Inasmuch as the liquidated damages provision at issue was crafted on the basis of the past performance of the Hotel, as above, fees due in the term of the Agreement remaining following early termination is not of material consequence. Nor is the effect of early termination with less than 36 months remaining here at issue because Holiday Inn terminated the Agreement in 2004, two years into its ten-year term. The second argument Noons makes is therefore also unavailing.
"The issue of whether a provision constitutes liquidated damages rather than a penalty is an issue of law. [Cit.]" Nat. Emergency Svcs. v. Wetherby, 217 Ga. App. 42, 44 ( 456 SE2d 639) (1995). Given the foregoing, we conclude that the trial court did not err in finding the liquidated damages provision in the Agreement to be a reasonable pre-estimate of its probable loss upon early termination.
3. Finally, Noons contends that the trial court erred in awarding Holiday Inn interest on interest as to the past due fees element of the award pursuant to OCGA § 7-4-16. On this, we agree.

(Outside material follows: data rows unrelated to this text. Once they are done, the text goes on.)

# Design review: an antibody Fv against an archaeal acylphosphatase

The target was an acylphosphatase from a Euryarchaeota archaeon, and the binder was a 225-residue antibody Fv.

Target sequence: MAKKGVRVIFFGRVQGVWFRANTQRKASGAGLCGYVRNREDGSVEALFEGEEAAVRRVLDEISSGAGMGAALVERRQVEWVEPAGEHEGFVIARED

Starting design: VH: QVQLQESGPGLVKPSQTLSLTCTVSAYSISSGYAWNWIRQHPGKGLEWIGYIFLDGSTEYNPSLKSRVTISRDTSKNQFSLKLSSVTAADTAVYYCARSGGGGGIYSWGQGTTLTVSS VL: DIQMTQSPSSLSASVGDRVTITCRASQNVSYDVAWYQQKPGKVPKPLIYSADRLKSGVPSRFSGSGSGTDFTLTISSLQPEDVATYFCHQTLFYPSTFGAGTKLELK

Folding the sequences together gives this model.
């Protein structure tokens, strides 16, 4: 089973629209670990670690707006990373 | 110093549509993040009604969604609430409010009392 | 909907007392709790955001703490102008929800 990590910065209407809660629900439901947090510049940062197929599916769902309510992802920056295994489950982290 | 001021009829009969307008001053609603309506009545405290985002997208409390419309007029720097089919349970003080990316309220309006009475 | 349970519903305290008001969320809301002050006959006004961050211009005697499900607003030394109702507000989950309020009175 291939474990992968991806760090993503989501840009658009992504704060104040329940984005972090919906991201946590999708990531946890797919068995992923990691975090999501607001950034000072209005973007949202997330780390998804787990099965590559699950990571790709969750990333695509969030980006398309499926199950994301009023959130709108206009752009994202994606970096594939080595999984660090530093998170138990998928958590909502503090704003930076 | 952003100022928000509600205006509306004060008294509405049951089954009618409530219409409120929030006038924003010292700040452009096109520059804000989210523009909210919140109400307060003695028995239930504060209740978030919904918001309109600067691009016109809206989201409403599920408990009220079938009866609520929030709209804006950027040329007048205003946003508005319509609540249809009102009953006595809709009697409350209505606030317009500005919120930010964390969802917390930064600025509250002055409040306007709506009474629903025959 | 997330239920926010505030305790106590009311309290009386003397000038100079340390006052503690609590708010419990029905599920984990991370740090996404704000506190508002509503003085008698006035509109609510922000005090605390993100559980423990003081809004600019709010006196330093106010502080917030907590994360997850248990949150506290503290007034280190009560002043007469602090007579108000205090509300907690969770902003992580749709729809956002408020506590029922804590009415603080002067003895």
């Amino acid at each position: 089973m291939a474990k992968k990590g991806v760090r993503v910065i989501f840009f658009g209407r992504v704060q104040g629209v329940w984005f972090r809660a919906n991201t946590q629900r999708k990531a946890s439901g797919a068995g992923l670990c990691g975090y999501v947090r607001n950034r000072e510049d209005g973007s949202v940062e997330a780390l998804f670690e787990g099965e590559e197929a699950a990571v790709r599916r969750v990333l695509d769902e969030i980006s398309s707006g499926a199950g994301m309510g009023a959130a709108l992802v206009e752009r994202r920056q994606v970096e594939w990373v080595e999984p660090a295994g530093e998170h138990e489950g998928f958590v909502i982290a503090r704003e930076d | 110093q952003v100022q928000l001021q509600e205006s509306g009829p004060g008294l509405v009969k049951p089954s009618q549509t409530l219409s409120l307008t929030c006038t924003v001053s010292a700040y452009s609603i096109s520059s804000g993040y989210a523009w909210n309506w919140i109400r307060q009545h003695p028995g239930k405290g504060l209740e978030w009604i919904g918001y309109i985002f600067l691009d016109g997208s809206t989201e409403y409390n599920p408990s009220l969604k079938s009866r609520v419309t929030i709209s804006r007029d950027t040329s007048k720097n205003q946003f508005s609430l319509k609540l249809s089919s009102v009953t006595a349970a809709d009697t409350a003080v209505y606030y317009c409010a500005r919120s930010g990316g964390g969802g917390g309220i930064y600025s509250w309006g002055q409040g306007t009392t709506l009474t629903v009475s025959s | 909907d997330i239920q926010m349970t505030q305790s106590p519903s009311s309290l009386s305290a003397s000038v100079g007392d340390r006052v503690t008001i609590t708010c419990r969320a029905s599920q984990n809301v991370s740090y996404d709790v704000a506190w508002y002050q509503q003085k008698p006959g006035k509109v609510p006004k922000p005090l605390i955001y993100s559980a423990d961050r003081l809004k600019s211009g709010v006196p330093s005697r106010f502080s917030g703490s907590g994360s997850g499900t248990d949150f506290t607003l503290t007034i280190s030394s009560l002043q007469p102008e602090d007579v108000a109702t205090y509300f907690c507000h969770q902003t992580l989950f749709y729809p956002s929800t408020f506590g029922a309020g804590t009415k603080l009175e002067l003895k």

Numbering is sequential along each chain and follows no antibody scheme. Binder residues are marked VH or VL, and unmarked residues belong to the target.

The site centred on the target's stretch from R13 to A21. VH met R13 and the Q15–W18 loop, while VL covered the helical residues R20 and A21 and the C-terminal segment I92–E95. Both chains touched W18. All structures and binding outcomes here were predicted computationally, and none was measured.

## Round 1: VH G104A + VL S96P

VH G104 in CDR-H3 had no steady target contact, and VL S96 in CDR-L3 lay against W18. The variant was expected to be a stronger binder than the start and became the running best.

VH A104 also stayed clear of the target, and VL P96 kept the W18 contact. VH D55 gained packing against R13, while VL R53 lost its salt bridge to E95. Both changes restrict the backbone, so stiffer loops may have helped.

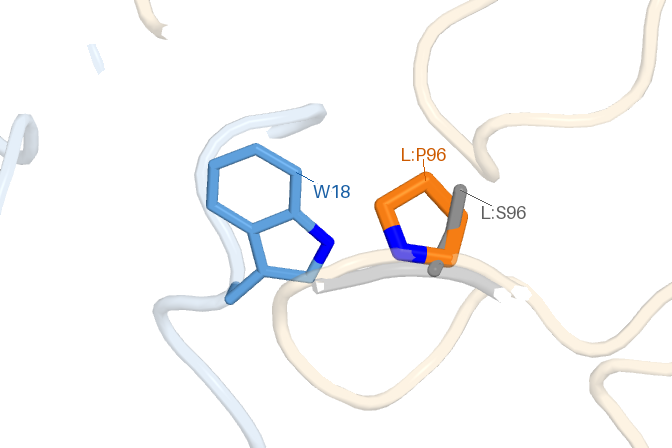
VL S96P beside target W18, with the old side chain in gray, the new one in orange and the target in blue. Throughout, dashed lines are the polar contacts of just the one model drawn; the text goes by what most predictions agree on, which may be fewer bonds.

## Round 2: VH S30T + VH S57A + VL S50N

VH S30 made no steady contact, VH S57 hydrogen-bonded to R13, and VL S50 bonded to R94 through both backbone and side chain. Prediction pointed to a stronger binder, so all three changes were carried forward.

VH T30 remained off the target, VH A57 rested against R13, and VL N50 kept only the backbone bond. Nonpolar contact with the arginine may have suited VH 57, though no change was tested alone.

Citing OCGA § 7-4-16 below, as it does on appeal, Holiday Inn argues that the trial court was authorized to calculate interest on its award of past due fees "by adding 1.5% of the debt to the principal each month[,]" this because the Agreement provides that all past due fees bear interest at 1.5% per month. Noons correctly asserts, however, that the method of calculation authorized by OCGA § 7-4-16 is applicable to actions on open account, not for breach of contract. Where, as here, the claim is for breach of contract, OCGA § 7-4-16 does not apply. Schoenbaum Ltd. Co. v. Lenox Pines, 262 Ga. App. 457, 461 (2) (c) ( 585 SE2d 643) (2003). Holiday Inn's entitlement to an award of interest on past due fees is therefore a matter governed by the contract at issue, here "[1.5%] per month or the maximum interest permitted by applicable law, whichever is less."
The accuracy of the trial court's award of past due fees in the amount of $132,625.91 is undisputed. There also is no dispute that interest on past due fees was owed for a period of 59 months. The maximum allowable interest on past due fees owed in this case under the Agreement is therefore $117,373.92 ($132,625.91 x .015 x 59 = $117,373.92). Accordingly, the trial court's award of interest on past due fees of $186,619.65 is reversed to the extent it exceeds the amount authorized by law.
Judgment affirmed in part and reversed in part. Phipps, P. J., and Johnson, J., concur.